◆ INSTRUCTIONS TO FOLLOW
Could you set down exactly the lines of the data below, starting at the one that holds "Engineer: What is" and ending at the one that holds "Engineer: First design: A14F/R19Q/A38K/R50K.", both included, and only those?

◆ EXCERPTED DATA
....................

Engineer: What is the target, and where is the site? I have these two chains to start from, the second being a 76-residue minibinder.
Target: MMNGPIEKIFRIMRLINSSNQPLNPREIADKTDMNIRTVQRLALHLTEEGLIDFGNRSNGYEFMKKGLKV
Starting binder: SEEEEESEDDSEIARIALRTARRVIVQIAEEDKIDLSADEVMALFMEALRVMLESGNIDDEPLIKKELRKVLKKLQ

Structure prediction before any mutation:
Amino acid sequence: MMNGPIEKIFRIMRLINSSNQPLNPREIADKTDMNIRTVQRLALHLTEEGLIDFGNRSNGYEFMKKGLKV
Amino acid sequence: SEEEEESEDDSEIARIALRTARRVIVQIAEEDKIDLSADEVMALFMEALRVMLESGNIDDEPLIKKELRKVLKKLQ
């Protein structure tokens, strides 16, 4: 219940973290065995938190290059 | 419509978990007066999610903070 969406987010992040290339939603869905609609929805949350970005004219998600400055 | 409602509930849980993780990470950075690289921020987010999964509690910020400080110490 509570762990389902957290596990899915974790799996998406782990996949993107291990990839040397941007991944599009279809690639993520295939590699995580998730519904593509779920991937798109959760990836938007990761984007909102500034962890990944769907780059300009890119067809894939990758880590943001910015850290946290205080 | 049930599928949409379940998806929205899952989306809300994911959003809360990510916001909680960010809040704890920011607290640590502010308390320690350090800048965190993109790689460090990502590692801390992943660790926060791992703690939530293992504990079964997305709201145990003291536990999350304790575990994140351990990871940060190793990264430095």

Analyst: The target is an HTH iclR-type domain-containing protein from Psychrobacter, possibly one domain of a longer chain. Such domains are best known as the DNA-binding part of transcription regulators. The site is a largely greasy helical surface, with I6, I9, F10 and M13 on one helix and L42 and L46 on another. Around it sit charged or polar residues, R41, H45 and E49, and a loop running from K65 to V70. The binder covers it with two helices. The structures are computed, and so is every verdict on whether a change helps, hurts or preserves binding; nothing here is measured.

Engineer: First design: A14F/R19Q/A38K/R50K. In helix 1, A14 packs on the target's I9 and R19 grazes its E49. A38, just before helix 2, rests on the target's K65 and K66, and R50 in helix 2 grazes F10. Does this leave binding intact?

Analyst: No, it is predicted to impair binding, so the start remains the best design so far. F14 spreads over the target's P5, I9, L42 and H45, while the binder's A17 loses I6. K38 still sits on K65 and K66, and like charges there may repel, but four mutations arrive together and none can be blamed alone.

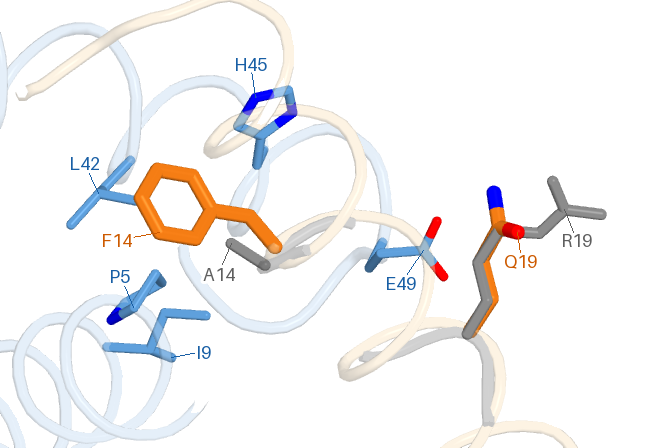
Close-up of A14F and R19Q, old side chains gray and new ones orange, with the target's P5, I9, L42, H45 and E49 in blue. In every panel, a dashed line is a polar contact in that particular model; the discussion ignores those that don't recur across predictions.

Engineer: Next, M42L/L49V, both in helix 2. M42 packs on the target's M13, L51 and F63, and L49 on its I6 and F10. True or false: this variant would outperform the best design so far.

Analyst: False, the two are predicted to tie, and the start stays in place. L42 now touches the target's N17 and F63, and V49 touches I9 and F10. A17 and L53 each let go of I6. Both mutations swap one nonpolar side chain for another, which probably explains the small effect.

....................

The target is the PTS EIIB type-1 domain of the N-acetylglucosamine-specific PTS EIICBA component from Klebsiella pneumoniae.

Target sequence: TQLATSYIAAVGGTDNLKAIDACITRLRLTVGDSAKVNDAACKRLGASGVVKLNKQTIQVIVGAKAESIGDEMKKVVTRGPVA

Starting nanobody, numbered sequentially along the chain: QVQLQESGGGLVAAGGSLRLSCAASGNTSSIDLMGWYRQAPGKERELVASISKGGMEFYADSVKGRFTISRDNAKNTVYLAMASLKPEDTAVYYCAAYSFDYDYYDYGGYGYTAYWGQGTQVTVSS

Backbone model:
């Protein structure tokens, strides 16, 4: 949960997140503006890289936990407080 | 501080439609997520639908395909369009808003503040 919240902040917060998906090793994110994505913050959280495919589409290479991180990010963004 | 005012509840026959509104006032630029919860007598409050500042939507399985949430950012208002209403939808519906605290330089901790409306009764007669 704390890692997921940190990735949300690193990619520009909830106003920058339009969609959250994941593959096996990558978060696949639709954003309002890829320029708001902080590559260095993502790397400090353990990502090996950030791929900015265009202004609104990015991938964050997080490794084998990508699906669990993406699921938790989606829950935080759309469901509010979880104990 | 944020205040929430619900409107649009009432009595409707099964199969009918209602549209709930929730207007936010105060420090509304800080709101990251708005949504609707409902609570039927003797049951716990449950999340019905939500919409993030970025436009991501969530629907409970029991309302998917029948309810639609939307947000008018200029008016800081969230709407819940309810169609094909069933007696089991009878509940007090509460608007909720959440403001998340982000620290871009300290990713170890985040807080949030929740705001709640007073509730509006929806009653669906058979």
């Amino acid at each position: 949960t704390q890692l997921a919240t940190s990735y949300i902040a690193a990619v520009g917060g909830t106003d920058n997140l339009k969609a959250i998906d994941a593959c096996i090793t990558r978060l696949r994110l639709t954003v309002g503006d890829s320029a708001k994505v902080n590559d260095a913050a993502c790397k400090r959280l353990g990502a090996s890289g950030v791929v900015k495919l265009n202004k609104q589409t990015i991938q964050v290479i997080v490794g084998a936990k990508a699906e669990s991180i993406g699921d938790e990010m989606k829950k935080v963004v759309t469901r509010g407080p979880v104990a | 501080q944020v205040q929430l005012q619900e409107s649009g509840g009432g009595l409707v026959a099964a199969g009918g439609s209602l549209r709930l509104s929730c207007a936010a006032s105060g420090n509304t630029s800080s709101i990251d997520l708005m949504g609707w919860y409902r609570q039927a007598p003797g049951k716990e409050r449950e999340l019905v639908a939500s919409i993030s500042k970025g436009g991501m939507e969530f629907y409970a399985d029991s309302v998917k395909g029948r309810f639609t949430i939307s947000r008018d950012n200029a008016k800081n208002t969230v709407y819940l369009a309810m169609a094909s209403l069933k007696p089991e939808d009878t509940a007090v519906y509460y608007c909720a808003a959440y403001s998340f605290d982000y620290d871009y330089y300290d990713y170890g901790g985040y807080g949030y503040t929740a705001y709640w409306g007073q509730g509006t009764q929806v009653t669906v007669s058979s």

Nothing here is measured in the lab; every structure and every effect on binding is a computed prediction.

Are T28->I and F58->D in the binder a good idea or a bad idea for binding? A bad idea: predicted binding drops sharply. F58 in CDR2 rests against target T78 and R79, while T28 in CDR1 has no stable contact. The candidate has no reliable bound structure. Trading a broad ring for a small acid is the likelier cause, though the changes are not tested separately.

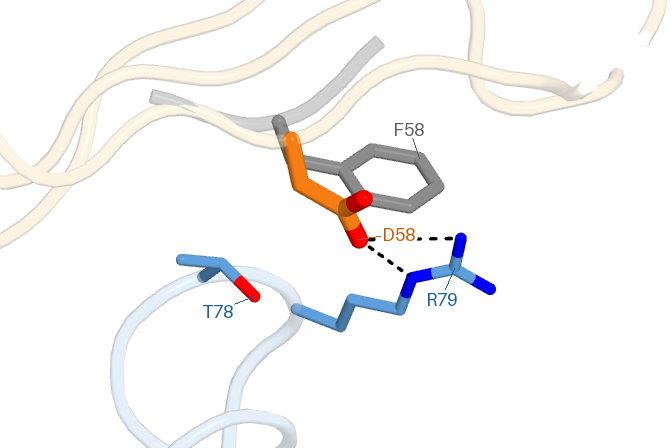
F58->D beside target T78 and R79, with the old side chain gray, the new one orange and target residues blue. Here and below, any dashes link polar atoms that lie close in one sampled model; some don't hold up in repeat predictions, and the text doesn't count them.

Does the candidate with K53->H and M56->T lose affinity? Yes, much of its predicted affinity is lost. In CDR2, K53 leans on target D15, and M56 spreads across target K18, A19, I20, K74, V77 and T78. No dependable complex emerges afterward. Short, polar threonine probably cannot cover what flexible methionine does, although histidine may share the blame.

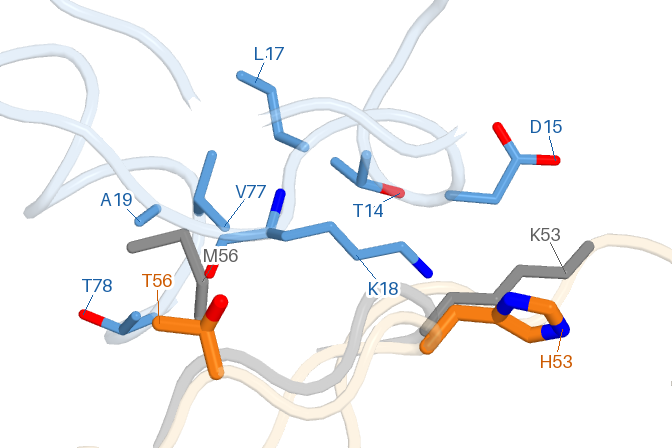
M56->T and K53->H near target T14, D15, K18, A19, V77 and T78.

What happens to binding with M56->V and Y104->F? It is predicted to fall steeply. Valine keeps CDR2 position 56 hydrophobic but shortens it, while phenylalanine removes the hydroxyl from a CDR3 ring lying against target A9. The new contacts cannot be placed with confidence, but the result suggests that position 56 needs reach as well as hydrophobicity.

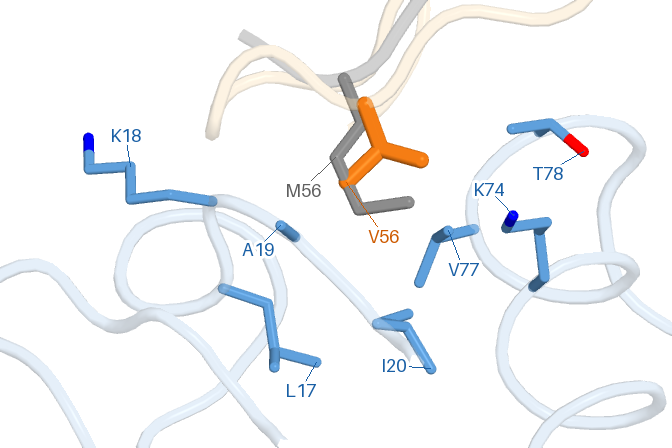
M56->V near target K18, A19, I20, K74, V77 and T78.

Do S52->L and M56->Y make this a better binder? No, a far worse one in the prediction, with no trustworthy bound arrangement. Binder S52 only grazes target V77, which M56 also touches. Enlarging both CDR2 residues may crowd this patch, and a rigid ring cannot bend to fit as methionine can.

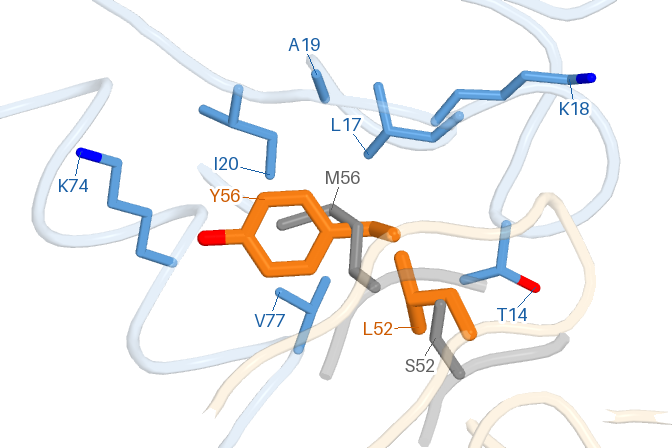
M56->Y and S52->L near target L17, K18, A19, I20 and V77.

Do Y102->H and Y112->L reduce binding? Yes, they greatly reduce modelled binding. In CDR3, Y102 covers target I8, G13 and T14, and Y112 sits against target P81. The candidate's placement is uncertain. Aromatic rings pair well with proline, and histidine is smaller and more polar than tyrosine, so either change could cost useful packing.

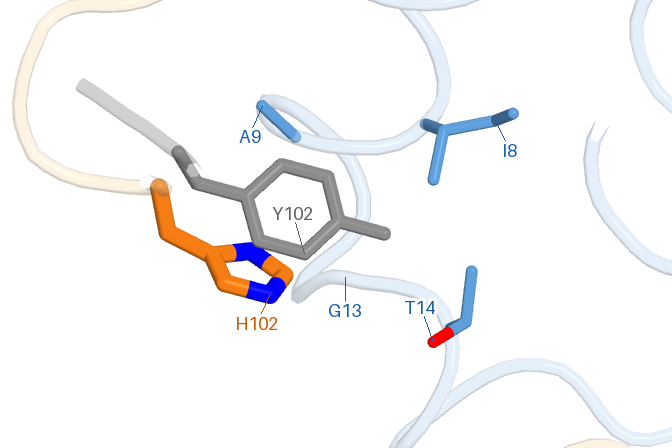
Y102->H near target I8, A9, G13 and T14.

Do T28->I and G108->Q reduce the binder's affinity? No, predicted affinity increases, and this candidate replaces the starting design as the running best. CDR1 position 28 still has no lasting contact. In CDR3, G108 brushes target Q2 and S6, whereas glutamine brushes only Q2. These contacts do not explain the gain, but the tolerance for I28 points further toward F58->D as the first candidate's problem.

....................

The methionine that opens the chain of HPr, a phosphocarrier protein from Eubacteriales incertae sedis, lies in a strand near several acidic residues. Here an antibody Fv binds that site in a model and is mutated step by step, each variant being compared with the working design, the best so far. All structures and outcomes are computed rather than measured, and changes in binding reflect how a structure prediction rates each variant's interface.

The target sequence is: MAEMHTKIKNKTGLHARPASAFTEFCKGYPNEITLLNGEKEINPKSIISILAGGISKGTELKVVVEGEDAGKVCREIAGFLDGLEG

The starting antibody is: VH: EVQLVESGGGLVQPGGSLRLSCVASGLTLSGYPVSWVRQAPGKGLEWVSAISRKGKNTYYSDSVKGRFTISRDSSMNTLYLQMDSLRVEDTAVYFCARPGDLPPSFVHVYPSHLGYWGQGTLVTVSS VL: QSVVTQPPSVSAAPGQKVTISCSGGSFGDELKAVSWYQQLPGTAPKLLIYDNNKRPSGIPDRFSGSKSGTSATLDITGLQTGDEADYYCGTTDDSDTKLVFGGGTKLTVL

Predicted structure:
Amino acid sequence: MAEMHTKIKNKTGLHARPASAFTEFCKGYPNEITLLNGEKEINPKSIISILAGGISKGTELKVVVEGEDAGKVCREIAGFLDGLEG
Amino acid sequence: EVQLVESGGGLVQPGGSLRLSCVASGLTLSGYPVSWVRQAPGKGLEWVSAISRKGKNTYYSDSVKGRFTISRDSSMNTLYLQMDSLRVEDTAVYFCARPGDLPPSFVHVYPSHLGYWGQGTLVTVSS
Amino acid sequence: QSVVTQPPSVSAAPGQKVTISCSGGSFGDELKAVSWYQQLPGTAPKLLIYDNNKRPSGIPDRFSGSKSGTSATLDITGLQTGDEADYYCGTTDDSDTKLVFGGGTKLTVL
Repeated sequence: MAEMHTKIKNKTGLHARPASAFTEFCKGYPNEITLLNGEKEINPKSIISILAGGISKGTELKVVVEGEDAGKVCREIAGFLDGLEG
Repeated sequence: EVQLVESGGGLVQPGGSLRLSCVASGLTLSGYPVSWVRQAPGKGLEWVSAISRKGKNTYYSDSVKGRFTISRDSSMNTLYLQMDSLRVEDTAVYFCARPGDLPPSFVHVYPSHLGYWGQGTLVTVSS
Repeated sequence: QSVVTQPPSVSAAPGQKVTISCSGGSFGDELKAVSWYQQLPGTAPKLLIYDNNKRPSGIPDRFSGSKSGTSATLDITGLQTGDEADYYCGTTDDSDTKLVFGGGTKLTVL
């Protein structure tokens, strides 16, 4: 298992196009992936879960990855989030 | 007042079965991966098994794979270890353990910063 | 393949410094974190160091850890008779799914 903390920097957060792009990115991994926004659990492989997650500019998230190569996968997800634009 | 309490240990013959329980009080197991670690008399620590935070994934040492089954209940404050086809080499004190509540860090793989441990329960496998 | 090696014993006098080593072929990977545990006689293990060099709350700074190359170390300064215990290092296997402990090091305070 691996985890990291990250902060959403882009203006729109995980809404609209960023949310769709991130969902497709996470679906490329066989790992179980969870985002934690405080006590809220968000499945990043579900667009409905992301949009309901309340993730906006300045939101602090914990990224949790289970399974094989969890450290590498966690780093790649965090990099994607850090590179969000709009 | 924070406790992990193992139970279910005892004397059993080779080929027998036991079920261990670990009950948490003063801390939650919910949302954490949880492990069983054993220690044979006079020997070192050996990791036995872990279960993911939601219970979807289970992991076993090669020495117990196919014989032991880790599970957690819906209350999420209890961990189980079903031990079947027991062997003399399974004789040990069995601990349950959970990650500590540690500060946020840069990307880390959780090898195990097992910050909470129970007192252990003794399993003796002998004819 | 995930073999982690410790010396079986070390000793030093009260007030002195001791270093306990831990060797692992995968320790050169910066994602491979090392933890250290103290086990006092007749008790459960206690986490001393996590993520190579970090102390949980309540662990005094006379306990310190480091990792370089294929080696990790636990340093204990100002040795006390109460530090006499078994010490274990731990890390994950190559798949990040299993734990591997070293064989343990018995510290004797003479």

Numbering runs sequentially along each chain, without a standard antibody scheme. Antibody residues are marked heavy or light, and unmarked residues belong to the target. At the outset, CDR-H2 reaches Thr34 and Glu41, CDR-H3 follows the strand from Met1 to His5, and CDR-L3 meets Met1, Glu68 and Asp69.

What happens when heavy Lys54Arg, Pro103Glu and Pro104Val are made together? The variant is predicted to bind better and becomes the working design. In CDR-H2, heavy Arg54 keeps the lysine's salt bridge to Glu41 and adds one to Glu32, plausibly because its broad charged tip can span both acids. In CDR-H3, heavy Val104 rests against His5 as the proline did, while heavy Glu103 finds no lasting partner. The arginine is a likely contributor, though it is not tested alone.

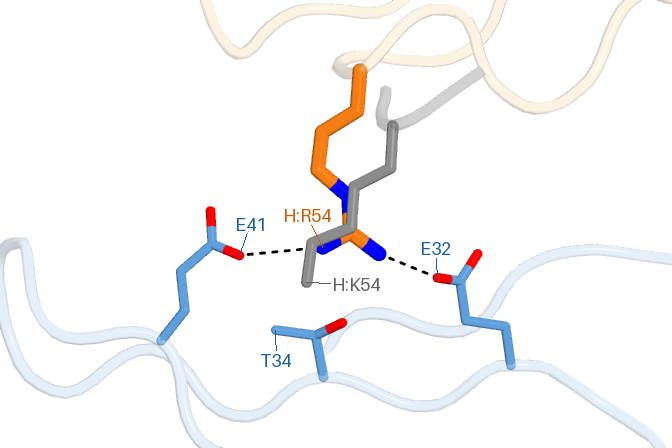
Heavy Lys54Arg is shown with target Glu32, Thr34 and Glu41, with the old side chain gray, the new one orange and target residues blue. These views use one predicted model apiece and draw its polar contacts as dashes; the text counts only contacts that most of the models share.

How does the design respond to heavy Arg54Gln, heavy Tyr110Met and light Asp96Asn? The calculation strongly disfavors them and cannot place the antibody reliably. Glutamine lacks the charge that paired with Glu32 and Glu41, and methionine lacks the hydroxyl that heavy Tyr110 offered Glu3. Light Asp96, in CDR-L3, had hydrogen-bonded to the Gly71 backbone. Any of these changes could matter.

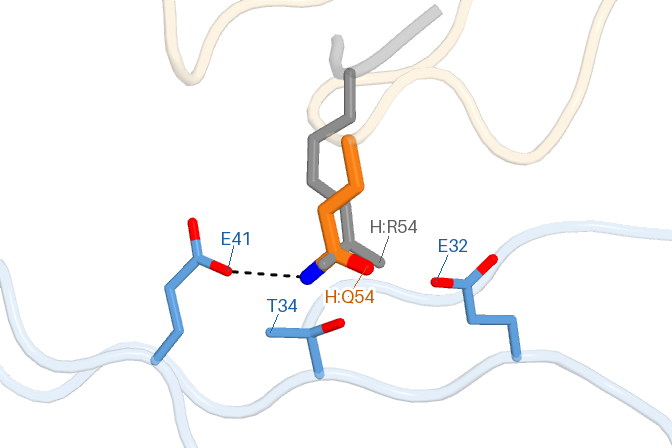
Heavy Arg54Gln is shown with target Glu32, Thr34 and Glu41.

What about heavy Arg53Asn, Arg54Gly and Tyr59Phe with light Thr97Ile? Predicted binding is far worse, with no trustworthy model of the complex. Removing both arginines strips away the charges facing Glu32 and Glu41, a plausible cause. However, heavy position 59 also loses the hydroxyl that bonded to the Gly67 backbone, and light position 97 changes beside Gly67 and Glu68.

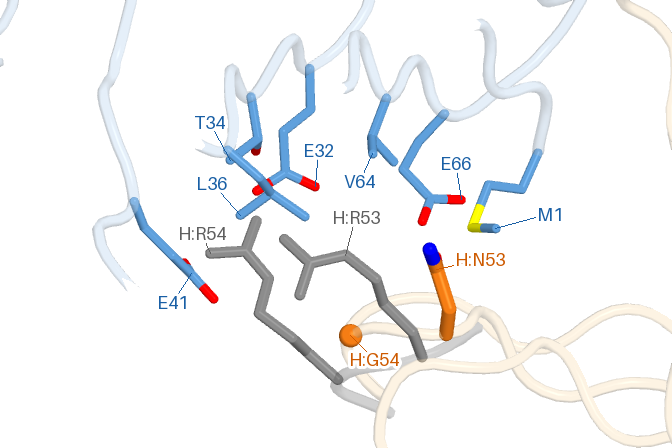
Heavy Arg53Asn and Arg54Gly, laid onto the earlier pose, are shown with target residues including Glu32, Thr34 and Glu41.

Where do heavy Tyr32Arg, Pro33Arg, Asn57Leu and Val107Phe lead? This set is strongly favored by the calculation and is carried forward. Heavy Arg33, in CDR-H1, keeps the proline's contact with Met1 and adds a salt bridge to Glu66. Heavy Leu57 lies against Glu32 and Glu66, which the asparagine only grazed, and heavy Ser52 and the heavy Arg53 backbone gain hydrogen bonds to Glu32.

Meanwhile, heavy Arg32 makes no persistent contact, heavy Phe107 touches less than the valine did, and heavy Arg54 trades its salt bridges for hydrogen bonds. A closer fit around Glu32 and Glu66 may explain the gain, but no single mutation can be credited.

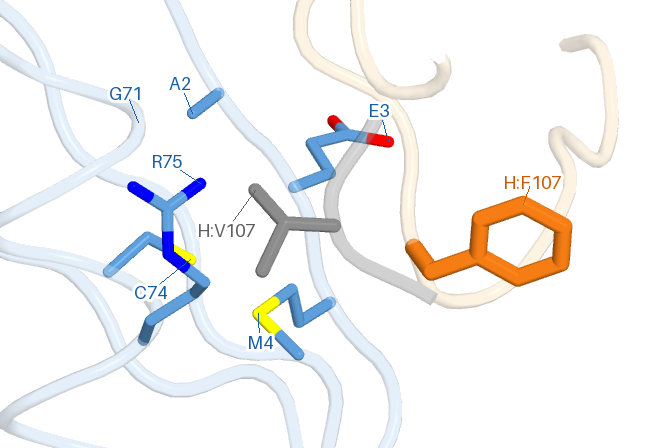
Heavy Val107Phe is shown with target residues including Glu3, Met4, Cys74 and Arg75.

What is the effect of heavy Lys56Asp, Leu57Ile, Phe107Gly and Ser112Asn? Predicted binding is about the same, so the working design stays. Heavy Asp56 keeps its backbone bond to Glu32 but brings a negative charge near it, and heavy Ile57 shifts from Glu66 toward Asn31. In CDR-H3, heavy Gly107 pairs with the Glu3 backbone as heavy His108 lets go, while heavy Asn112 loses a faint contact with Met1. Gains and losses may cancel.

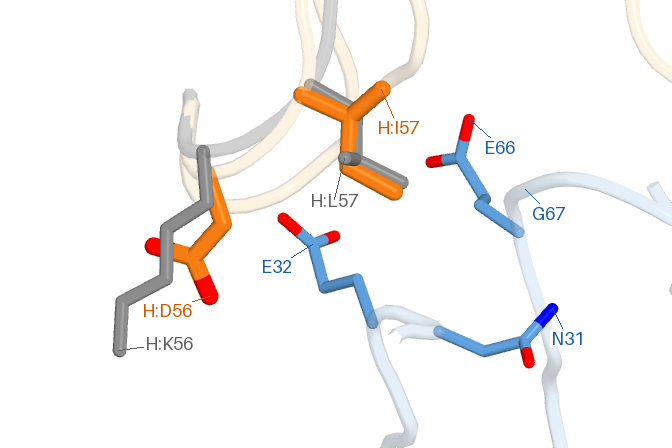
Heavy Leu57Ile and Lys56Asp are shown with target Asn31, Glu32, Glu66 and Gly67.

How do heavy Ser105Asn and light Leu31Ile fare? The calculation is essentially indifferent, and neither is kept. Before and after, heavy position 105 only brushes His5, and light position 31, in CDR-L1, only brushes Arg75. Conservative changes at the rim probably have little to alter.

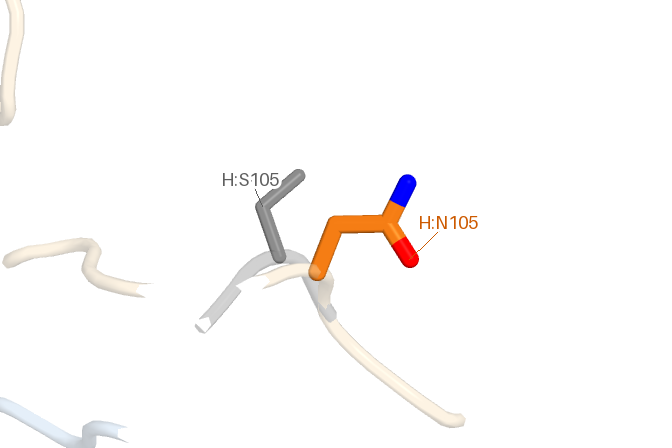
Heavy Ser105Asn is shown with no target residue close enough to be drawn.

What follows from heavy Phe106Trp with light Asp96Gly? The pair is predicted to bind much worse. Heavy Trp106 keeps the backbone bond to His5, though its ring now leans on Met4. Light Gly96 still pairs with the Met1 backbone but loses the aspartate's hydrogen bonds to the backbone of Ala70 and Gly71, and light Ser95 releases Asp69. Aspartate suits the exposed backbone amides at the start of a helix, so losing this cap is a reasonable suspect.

....................

◆ ANSWER BELOW
Engineer: What is the target, and where is the site? I have these two chains to start from, the second being a 76-residue minibinder.
Target: MMNGPIEKIFRIMRLINSSNQPLNPREIADKTDMNIRTVQRLALHLTEEGLIDFGNRSNGYEFMKKGLKV
Starting binder: SEEEEESEDDSEIARIALRTARRVIVQIAEEDKIDLSADEVMALFMEALRVMLESGNIDDEPLIKKELRKVLKKLQ

Structure prediction before any mutation:
Amino acid sequence: MMNGPIEKIFRIMRLINSSNQPLNPREIADKTDMNIRTVQRLALHLTEEGLIDFGNRSNGYEFMKKGLKV
Amino acid sequence: SEEEEESEDDSEIARIALRTARRVIVQIAEEDKIDLSADEVMALFMEALRVMLESGNIDDEPLIKKELRKVLKKLQ
């Protein structure tokens, strides 16, 4: 219940973290065995938190290059 | 419509978990007066999610903070 969406987010992040290339939603869905609609929805949350970005004219998600400055 | 409602509930849980993780990470950075690289921020987010999964509690910020400080110490 509570762990389902957290596990899915974790799996998406782990996949993107291990990839040397941007991944599009279809690639993520295939590699995580998730519904593509779920991937798109959760990836938007990761984007909102500034962890990944769907780059300009890119067809894939990758880590943001910015850290946290205080 | 049930599928949409379940998806929205899952989306809300994911959003809360990510916001909680960010809040704890920011607290640590502010308390320690350090800048965190993109790689460090990502590692801390992943660790926060791992703690939530293992504990079964997305709201145990003291536990999350304790575990994140351990990871940060190793990264430095």

Analyst: The target is an HTH iclR-type domain-containing protein from Psychrobacter, possibly one domain of a longer chain. Such domains are best known as the DNA-binding part of transcription regulators. The site is a largely greasy helical surface, with I6, I9, F10 and M13 on one helix and L42 and L46 on another. Around it sit charged or polar residues, R41, H45 and E49, and a loop running from K65 to V70. The binder covers it with two helices. The structures are computed, and so is every verdict on whether a change helps, hurts or preserves binding; nothing here is measured.

Engineer: First design: A14F/R19Q/A38K/R50K. In helix 1, A14 packs on the target's I9 and R19 grazes its E49. A38, just before helix 2, rests on the target's K65 and K66, and R50 in helix 2 grazes F10. Does this leave binding intact?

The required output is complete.